Backward and forward linkages, specialization and concentration in Finnish manufacturing in the period 1995-1999
Authors
Timo Tohmo, Hannu Littunen, Hannu Tanninen
Abstract
This study focuses on industrial concentration and regional specialization in Finland in the late 1990s. Our results show increasing specialization and at least for some industries increased geographical concentration. Thus, there was no single process driving all industries in the same direction. Our results are in line with previous studies reporting increased regional specialization and industrial concentration in Europe (see e.g. Puga, 1999; Monfort and Nicolini (2000); Amiti, 1998; Niiranen, 1997 and 1999; and Koutaniemi, 2003).
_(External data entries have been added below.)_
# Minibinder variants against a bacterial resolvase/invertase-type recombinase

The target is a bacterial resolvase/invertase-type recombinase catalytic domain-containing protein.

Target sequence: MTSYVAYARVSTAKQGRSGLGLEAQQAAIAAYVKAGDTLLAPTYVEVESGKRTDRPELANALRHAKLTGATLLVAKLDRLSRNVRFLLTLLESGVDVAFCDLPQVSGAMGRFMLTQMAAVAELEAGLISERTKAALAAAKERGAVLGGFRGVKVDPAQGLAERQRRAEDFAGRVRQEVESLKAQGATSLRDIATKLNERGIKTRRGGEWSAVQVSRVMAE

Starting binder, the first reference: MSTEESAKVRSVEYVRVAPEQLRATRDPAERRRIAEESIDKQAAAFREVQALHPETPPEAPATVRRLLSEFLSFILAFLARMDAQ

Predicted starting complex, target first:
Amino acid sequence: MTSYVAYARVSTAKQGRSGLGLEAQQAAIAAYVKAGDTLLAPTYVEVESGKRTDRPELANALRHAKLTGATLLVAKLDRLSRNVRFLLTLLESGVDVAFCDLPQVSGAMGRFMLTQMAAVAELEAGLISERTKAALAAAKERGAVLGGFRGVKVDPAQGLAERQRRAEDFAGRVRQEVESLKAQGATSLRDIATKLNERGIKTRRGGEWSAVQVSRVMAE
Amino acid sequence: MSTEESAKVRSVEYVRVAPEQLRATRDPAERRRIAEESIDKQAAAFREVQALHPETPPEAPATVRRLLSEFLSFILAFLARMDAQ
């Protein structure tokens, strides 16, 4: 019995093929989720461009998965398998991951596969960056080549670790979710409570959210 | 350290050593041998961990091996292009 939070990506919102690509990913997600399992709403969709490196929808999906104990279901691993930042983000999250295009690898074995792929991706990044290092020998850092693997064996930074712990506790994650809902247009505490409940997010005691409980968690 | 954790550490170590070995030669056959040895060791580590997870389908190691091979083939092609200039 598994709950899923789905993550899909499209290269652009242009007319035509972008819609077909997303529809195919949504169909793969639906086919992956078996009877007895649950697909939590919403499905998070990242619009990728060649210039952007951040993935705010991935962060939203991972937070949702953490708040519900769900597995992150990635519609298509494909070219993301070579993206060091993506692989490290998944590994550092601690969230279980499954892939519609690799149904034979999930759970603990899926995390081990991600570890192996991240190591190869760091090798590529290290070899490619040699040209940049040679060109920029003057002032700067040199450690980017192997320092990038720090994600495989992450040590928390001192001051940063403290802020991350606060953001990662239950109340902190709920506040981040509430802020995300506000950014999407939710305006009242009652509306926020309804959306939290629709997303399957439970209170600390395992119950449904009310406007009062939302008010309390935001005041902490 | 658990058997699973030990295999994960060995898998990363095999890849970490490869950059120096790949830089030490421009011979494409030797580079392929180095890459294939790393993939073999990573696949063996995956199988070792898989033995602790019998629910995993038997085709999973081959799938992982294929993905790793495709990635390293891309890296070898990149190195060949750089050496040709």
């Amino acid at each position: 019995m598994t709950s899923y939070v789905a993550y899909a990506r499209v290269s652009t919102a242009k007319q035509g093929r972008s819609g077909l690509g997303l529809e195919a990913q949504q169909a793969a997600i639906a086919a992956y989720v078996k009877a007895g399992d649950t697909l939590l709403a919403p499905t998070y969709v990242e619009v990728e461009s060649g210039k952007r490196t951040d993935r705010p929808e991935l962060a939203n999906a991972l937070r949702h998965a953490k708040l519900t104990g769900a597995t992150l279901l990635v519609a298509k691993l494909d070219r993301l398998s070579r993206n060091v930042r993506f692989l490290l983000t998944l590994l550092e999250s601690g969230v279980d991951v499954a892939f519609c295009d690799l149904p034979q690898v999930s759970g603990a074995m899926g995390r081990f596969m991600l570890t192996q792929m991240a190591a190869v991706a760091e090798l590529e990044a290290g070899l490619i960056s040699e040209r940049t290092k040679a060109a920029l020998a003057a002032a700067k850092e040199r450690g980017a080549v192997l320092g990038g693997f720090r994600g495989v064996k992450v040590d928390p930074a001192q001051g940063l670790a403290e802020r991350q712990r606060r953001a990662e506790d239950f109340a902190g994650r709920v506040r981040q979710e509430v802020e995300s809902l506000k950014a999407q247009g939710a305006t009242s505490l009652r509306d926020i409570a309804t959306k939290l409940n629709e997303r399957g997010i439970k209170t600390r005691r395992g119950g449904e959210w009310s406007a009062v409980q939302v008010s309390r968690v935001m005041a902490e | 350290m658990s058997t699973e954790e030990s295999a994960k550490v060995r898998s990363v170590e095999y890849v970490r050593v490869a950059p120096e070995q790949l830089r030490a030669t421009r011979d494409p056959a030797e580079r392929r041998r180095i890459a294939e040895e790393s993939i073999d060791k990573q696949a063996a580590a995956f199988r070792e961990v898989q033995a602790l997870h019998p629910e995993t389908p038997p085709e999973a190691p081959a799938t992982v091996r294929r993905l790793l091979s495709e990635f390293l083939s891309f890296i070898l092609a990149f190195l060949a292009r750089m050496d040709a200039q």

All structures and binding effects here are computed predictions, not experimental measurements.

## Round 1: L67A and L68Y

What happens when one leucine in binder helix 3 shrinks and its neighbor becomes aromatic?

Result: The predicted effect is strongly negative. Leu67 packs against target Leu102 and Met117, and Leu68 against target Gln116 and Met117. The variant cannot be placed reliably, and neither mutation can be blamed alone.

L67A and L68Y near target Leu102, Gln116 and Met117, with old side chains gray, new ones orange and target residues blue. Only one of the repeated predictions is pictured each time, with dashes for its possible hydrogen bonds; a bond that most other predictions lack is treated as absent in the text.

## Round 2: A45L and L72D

In addition, our results suggest that the most concentrated industries benefit from high economies of scale or a high level of technology. We also examine the linkages in Finnish manufacturing industries. The most interesting outcome of the study is that the most concentrated industries were found to be more reliant on imports from other countries than on intra or inter industry linkages. This indicates that there was no ‘home-market effect’, meaning that upstream firms are located in areas where there are a relatively high number of downstream firms. This is a particularly interesting result, because linkages are at the centre of location theory (Venables, 1996; Krugman and Venables, 1995; and Tervo, 1999). It may however be that technological change and a shift in economic policy thinking towards research and development, with a focus on technology, and the gravitation towards international trade and collaboration played a more important role than industrial linkages in shaping industrial concentration patterns in Finland during the 1990s.